We demonstrate vacuum squeezing at the D1 line of atomic rubidium (795 nm) with a tunable, doubly-resonant, monolithic subthreshold optical parametric oscillator in periodically-poled Rb-doped potassium titanyl phosphate (ppRKTP). The squeezing appears to be undiminished by a strong dispersive optical nonlinearity recently observed in this material.

Self-tuning optical resonator.

We demonstrate a nonlinear optical resonator that tunes itself onto resonance with an input beam. In a monolithic Fabry-Perot cavity implemented in rubidium-doped periodically poled potassium titanyl phosphate, an intensity-dependent refractive index produces line pulling by multiple free-spectral ranges (FSRs). In this condition, the cavity passively maintains optical resonance in the face of FSR-scale excursions of the drive laser frequency: when one resonant operating point becomes unstable, the resonator rapidly transitions to another resonant operating point. We demonstrate stable second-harmonic generation with no active feedback to the laser or cavity. The self-tuning effect appears to be supported by a very strong, previously unreported optical nonlinearity.

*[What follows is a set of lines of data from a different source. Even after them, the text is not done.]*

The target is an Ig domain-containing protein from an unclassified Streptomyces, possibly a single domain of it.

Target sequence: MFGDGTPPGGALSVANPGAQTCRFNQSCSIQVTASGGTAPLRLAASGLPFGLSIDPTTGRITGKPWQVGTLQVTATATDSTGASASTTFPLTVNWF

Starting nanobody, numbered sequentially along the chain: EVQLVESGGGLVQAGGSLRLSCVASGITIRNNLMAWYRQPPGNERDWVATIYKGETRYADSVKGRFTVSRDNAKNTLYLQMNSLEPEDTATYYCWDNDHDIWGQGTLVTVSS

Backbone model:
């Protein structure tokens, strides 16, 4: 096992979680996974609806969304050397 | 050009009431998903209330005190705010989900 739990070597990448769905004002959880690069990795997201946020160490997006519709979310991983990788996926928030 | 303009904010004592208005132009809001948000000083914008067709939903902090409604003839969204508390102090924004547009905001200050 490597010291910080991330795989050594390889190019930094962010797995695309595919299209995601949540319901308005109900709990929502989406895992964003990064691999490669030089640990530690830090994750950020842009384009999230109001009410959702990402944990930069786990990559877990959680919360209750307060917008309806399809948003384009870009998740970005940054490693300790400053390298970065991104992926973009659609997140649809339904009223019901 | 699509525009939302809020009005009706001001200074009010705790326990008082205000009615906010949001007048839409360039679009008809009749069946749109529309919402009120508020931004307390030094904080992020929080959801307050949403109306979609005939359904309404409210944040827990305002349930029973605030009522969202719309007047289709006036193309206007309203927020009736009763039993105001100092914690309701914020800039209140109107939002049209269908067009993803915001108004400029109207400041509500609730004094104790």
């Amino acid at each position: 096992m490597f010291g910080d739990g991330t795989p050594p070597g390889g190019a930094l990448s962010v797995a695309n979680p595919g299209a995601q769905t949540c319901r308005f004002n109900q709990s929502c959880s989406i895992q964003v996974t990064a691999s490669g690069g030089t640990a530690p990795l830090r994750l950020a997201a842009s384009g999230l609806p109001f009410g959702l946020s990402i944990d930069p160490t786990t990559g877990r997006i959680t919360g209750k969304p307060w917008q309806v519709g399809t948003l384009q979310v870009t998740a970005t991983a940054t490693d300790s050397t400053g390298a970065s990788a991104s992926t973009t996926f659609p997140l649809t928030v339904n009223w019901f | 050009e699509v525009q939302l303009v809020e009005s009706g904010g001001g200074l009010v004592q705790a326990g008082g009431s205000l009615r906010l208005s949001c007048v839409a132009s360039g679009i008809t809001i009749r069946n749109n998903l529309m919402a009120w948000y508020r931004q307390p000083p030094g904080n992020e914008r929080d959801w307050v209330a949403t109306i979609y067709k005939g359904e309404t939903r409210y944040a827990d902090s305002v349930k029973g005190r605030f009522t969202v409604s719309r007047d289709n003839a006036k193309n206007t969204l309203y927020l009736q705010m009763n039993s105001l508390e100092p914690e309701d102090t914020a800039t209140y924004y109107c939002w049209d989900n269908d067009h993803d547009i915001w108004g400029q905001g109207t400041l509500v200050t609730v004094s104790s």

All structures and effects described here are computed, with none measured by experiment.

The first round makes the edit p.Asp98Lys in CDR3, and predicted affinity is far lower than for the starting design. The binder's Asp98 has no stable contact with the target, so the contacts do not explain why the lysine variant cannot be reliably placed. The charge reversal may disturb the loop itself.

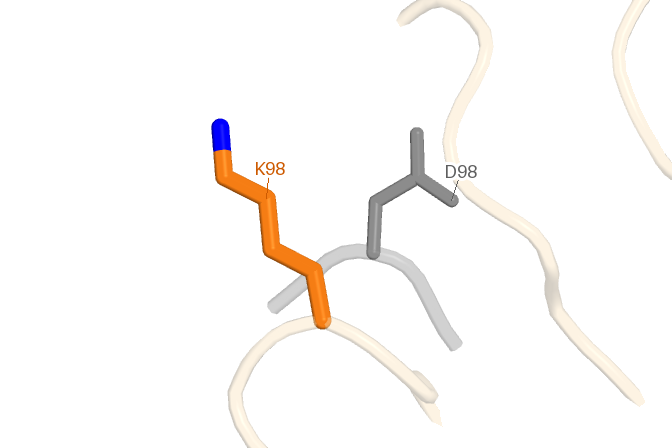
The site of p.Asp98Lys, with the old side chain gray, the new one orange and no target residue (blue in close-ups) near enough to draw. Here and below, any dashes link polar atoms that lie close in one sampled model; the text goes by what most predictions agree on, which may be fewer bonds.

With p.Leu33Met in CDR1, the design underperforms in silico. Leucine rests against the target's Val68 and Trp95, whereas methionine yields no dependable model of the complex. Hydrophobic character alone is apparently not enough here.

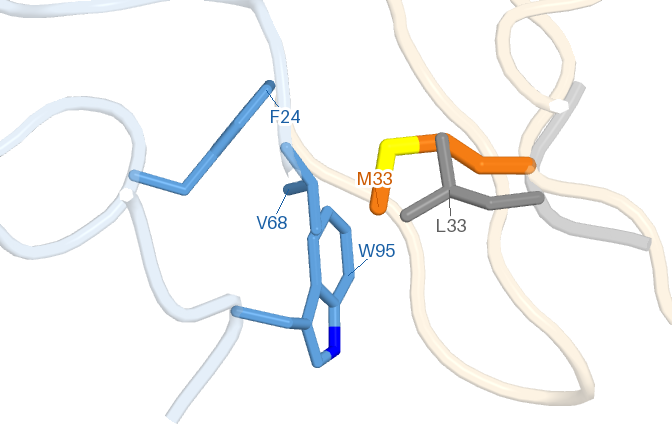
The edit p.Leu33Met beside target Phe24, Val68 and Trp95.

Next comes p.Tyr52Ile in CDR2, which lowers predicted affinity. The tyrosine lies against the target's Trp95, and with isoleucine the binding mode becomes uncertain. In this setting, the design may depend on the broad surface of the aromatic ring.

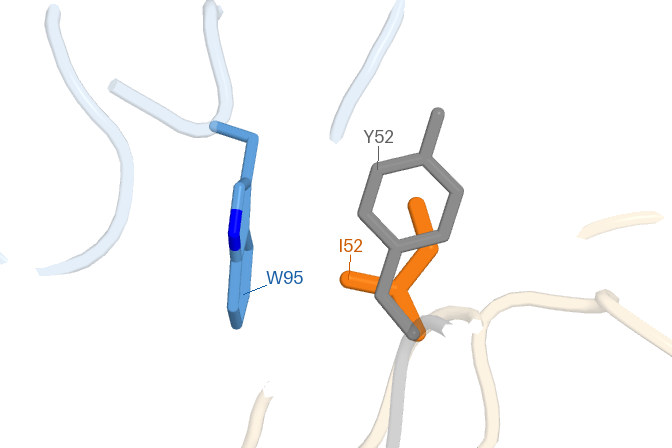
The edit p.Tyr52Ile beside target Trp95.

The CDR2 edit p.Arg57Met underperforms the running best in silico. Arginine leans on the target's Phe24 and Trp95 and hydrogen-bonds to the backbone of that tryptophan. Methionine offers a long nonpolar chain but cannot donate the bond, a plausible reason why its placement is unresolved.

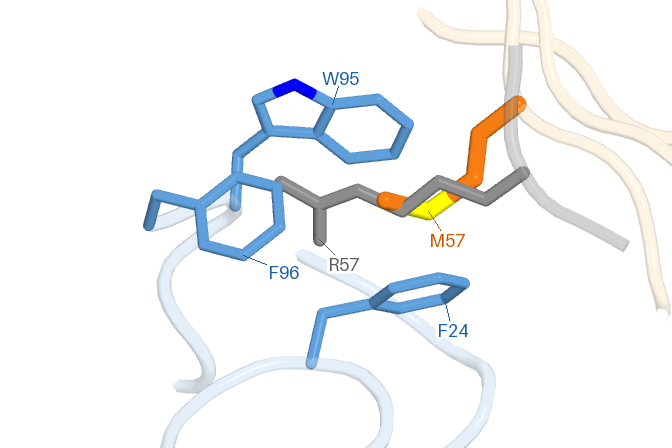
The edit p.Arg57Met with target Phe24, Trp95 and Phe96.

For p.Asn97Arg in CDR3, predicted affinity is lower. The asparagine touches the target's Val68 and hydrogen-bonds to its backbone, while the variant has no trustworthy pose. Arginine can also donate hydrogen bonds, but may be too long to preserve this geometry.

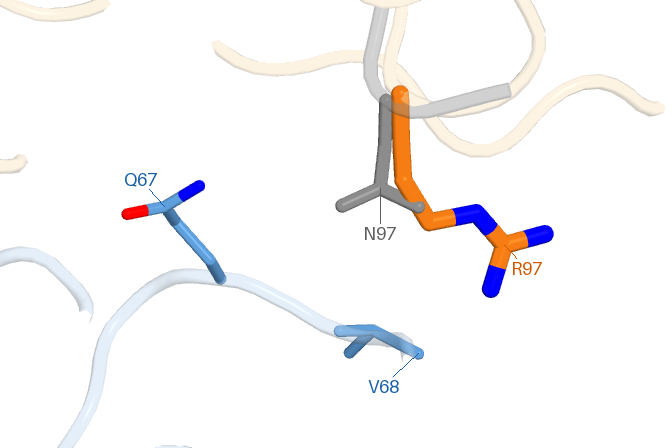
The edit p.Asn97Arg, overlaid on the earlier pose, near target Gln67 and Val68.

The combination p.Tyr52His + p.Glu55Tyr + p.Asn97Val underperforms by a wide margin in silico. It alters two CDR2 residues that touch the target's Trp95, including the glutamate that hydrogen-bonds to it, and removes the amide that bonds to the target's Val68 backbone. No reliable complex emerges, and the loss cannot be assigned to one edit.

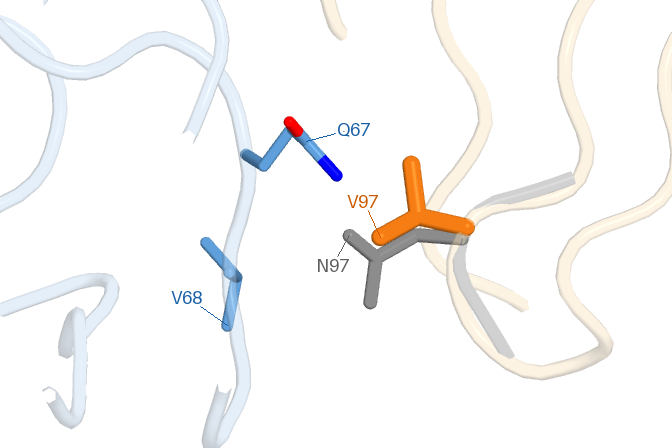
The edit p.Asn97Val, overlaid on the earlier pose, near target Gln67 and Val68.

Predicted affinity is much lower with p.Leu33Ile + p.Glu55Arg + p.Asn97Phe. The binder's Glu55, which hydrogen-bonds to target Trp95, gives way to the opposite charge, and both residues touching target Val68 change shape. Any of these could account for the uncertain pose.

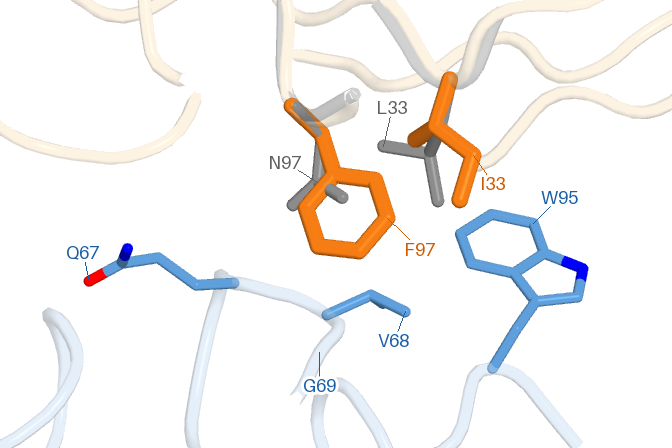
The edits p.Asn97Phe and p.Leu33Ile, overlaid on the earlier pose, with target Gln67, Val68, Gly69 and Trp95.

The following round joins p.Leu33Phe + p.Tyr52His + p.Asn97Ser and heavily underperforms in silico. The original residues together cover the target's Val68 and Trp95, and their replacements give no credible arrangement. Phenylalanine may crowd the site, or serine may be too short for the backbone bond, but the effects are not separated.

Fully-resonant, tunable, monolithic frequency conversion as a coherent UVA source.

We demonstrate a monolithic frequency converter incorporating up to four tuning degrees of freedom, three temperature and one strain, allowing resonance of pump and generated wavelengths simultaneous with optimal phase-matching. With a Rb-doped periodically-poled potassium titanyl phosphate (KTP) implementation, we demonstrate efficient continuous-wave second harmonic generation from 795 to 397, with low-power efficiency of 72% and high-power slope efficiency of 4.5%. The measured performance shows good agreement with theoretical modeling of the device. We measure optical bistability effects, and show how they can be used to improve the stability of the output against pump frequency and amplitude variations.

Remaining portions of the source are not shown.